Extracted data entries
________________
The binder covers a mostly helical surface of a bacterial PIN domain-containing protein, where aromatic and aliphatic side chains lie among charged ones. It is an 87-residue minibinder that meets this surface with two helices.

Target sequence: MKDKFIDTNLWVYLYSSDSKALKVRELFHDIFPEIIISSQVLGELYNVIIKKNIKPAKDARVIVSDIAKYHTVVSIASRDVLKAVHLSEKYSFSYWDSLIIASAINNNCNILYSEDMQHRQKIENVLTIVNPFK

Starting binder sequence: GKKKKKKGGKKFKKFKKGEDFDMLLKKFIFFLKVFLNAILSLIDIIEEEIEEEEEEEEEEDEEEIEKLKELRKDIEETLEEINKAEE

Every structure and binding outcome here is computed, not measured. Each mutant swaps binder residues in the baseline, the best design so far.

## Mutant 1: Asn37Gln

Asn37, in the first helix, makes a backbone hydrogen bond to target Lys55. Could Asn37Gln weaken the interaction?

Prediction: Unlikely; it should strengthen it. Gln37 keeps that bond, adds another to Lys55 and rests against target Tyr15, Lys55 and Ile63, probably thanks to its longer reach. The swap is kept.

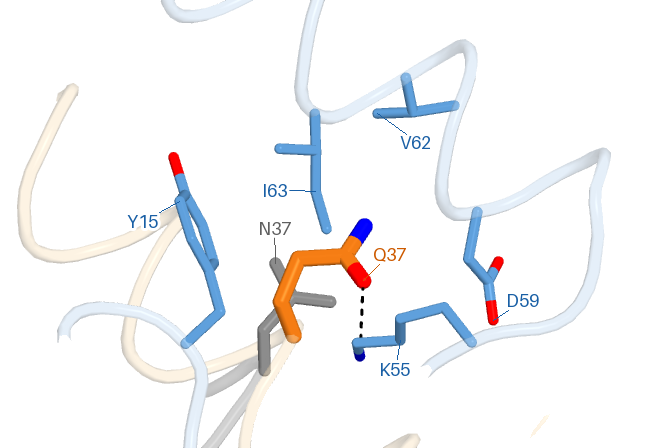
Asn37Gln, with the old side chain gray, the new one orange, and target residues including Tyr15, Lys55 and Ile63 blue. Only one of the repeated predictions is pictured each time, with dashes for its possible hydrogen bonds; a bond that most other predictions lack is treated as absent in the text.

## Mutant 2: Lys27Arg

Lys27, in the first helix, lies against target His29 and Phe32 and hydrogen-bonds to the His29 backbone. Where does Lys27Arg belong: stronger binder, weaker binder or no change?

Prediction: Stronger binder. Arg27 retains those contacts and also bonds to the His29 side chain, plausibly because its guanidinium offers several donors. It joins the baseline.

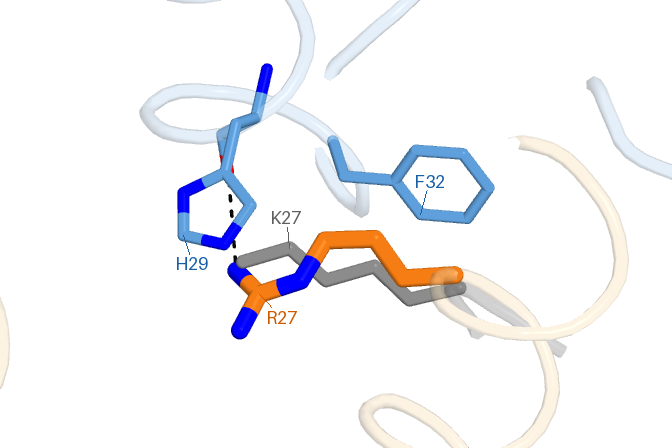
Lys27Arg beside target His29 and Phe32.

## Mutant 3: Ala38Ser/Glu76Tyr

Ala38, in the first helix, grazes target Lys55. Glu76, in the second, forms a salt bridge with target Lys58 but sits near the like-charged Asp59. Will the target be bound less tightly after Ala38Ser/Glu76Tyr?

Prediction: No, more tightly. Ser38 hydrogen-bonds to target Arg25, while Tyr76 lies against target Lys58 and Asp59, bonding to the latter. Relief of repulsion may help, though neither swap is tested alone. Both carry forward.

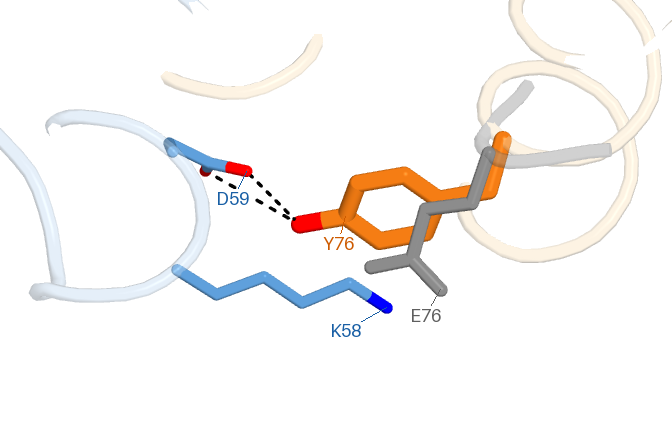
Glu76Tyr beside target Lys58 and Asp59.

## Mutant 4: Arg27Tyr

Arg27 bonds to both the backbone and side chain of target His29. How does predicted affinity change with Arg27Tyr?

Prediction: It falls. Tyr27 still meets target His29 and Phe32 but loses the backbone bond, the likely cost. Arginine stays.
________________
TASK PROMPT — Give back, unchanged, the line containing "## Mutant 4: Arg27Tyr" and each line that comes after it in the entries above, ending with the last.

WRITTEN RESPONSE —
## Mutant 4: Arg27Tyr

Arg27 bonds to both the backbone and side chain of target His29. How does predicted affinity change with Arg27Tyr?

Prediction: It falls. Tyr27 still meets target His29 and Phe32 but loses the backbone bond, the likely cost. Arginine stays.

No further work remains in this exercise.